DIRECTIONS :: Beginning with the line that includes "Structural biologist: Every" and ending with the last line of the listing below, write out each line exactly, with no other output.

DATA FOR THIS EXERCISE ::
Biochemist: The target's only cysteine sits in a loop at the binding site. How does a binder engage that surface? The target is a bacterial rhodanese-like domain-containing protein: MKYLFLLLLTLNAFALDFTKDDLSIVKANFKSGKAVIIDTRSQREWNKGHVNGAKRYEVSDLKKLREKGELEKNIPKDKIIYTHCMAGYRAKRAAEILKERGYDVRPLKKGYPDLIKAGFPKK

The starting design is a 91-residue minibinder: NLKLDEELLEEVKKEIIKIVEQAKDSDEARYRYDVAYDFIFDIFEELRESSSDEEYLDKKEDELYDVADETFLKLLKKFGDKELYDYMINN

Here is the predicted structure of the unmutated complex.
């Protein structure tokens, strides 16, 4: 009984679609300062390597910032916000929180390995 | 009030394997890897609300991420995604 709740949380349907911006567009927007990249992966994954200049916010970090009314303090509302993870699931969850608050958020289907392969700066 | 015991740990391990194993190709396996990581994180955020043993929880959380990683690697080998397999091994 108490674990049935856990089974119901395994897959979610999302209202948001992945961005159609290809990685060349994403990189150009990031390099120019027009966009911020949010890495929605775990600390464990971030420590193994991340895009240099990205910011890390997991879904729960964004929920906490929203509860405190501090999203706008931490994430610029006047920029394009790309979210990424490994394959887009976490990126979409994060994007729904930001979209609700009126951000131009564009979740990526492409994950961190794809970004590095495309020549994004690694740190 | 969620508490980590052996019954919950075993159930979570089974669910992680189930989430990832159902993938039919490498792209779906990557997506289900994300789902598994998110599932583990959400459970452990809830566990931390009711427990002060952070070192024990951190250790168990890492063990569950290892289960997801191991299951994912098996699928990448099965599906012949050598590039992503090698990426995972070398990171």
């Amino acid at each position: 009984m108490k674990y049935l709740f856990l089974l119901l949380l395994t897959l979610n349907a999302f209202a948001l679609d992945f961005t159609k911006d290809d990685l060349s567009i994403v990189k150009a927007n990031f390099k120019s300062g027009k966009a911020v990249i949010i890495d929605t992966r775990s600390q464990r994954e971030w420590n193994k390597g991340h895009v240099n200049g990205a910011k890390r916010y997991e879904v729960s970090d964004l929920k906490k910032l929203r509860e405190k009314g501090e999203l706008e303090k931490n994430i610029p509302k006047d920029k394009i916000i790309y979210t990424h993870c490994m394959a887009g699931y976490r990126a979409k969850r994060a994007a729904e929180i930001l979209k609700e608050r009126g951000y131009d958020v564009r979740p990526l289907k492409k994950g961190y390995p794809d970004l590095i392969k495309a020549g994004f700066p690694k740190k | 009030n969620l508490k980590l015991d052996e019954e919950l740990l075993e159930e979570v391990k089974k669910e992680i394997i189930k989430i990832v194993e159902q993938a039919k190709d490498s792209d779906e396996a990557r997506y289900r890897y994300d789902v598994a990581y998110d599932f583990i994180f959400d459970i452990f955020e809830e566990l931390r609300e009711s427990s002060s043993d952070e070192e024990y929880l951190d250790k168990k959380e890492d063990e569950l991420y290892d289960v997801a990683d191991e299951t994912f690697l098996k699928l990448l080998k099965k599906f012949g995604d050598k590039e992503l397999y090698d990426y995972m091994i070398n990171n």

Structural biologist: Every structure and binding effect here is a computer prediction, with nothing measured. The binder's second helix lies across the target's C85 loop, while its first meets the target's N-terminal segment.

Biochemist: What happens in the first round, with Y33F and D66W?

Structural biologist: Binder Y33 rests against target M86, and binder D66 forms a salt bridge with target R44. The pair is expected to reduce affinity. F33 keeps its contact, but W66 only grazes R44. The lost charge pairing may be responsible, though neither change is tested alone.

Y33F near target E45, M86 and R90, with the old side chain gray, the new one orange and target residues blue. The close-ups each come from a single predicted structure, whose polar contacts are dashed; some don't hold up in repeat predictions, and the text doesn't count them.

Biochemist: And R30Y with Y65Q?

RESPONSE FOR THIS EXERCISE ::
Structural biologist: Every structure and binding effect here is a computer prediction, with nothing measured. The binder's second helix lies across the target's C85 loop, while its first meets the target's N-terminal segment.

Biochemist: What happens in the first round, with Y33F and D66W?

Structural biologist: Binder Y33 rests against target M86, and binder D66 forms a salt bridge with target R44. The pair is expected to reduce affinity. F33 keeps its contact, but W66 only grazes R44. The lost charge pairing may be responsible, though neither change is tested alone.

Y33F near target E45, M86 and R90, with the old side chain gray, the new one orange and target residues blue. The close-ups each come from a single predicted structure, whose polar contacts are dashed; some don't hold up in repeat predictions, and the text doesn't count them.

Biochemist: And R30Y with Y65Q?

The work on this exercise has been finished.